Look over the lines below. Report each one that includes the string "contacts".

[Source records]
━━━━━━

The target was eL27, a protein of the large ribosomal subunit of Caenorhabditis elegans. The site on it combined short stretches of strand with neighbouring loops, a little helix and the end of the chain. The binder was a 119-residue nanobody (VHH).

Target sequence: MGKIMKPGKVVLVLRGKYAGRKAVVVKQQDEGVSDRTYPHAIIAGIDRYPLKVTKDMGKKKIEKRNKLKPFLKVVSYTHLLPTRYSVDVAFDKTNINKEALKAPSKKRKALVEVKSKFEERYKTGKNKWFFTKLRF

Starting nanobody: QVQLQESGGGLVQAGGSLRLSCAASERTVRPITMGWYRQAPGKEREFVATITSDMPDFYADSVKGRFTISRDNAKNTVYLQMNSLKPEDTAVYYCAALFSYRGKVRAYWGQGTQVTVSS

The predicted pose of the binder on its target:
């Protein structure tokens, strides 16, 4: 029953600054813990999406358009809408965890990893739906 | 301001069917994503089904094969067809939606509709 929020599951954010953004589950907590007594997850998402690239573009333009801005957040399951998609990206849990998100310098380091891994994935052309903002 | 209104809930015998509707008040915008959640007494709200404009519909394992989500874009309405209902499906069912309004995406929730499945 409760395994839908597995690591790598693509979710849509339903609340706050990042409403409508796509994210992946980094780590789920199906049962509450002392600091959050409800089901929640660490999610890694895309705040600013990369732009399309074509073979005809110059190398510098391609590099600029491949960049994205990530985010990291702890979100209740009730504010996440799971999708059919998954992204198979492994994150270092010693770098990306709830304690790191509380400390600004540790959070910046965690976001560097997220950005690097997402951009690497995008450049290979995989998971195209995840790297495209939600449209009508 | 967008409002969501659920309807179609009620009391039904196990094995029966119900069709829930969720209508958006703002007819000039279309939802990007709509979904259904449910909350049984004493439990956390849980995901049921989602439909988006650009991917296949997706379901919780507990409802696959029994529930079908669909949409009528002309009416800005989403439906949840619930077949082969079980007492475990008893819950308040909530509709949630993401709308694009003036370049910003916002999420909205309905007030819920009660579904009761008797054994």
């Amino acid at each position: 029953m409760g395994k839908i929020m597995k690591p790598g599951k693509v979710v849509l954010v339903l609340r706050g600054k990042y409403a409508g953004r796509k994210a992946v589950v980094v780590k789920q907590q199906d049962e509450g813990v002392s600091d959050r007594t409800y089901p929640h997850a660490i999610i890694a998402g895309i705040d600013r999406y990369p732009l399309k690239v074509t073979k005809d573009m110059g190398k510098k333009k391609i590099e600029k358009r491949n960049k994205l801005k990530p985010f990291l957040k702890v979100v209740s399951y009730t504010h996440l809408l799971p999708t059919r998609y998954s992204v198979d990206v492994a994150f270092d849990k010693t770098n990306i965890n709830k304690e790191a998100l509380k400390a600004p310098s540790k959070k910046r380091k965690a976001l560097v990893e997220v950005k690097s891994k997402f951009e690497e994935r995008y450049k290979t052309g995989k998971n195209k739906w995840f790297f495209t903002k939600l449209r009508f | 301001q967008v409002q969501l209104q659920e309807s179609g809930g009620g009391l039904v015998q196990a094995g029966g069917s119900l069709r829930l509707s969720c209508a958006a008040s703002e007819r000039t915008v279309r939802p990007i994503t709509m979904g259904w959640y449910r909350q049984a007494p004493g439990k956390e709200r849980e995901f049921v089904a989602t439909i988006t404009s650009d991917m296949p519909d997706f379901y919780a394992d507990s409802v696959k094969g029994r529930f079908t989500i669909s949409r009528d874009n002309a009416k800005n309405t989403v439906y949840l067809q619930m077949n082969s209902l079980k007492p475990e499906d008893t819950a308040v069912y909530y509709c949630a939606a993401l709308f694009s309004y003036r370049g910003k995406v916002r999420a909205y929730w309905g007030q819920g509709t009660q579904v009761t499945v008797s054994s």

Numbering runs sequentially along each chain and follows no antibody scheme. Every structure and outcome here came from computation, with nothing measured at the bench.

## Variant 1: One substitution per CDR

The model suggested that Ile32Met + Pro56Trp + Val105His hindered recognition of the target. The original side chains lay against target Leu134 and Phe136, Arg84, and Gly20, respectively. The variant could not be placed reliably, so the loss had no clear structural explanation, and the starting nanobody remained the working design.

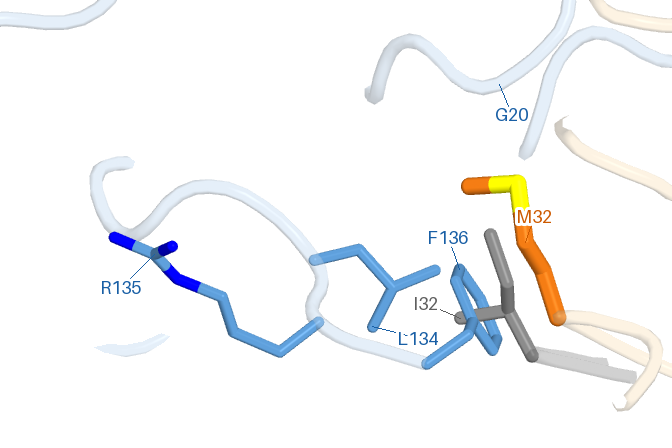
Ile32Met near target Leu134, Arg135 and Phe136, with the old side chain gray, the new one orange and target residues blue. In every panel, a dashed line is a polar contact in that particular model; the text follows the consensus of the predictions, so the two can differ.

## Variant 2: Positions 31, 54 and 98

━━━━━━

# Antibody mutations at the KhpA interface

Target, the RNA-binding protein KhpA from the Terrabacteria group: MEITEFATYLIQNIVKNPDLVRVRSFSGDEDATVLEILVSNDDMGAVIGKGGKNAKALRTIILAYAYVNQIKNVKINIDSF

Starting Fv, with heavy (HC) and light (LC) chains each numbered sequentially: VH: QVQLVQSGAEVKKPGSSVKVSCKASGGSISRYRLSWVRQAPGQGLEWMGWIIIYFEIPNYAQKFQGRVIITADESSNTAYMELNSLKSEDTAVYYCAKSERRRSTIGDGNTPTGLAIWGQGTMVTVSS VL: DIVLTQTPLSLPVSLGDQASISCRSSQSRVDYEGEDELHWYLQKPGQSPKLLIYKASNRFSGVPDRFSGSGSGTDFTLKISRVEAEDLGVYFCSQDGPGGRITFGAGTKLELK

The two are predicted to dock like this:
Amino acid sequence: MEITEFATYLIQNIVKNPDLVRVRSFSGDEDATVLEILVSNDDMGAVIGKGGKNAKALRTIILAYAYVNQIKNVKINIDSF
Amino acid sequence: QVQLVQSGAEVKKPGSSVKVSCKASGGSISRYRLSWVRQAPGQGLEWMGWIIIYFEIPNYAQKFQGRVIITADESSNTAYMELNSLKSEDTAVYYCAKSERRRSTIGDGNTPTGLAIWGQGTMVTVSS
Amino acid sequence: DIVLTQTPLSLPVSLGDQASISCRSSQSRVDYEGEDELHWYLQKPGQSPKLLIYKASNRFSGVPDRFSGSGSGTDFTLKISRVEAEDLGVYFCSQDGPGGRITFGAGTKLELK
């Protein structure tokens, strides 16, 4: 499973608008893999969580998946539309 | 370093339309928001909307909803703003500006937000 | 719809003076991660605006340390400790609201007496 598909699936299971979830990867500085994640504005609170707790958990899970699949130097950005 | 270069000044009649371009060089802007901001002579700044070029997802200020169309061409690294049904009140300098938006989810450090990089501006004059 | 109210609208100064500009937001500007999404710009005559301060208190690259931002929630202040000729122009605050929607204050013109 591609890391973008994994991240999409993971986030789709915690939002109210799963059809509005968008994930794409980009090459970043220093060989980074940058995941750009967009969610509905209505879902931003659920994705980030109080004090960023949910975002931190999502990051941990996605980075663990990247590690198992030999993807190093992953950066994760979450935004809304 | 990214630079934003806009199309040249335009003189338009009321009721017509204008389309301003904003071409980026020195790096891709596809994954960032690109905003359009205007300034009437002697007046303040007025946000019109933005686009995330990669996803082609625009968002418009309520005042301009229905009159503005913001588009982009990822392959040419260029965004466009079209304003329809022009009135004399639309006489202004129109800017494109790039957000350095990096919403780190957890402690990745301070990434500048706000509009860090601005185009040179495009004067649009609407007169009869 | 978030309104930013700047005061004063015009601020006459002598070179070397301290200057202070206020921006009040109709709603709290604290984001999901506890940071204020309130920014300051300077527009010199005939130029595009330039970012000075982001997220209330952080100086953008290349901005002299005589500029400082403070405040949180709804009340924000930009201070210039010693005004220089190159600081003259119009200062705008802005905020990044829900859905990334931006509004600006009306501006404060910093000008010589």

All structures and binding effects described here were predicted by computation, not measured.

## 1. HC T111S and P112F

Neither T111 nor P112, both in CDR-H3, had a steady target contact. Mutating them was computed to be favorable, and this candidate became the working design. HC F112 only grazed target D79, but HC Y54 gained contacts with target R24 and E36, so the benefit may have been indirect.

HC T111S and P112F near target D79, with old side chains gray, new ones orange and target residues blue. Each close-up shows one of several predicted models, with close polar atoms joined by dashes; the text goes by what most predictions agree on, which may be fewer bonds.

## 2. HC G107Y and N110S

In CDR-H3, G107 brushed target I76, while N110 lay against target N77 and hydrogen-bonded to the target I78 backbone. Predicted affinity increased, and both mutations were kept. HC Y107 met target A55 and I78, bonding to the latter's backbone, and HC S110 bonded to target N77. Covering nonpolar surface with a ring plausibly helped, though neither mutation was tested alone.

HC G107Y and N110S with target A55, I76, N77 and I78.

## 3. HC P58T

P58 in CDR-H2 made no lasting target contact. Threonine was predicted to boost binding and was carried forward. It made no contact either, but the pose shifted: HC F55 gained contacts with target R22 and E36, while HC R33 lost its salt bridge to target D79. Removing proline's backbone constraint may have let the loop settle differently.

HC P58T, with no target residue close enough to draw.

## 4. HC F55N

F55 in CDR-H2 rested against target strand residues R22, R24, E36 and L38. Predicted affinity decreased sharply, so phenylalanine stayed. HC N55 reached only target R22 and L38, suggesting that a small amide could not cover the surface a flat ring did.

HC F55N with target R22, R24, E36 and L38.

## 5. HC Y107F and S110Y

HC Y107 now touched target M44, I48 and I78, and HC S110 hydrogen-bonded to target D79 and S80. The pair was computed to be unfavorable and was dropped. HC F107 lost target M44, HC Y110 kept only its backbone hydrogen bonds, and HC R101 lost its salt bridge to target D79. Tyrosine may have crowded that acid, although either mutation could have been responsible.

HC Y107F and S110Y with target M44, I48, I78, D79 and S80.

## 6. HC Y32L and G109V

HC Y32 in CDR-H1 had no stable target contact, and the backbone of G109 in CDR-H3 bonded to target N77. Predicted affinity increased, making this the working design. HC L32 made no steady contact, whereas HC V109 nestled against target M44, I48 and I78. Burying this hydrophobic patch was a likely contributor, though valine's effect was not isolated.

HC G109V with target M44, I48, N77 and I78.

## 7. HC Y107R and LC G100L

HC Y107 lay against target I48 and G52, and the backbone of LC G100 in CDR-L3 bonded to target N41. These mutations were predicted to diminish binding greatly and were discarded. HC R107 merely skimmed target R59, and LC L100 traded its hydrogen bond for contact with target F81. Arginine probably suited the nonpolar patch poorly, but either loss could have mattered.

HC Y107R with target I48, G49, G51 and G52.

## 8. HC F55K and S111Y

━━━━━━

TASK RESULT
Neither T111 nor P112, both in CDR-H3, had a steady target contact. Mutating them was computed to be favorable, and this candidate became the working design. HC F112 only grazed target D79, but HC Y54 gained contacts with target R24 and E36, so the benefit may have been indirect.
P58 in CDR-H2 made no lasting target contact. Threonine was predicted to boost binding and was carried forward. It made no contact either, but the pose shifted: HC F55 gained contacts with target R22 and E36, while HC R33 lost its salt bridge to target D79. Removing proline's backbone constraint may have let the loop settle differently.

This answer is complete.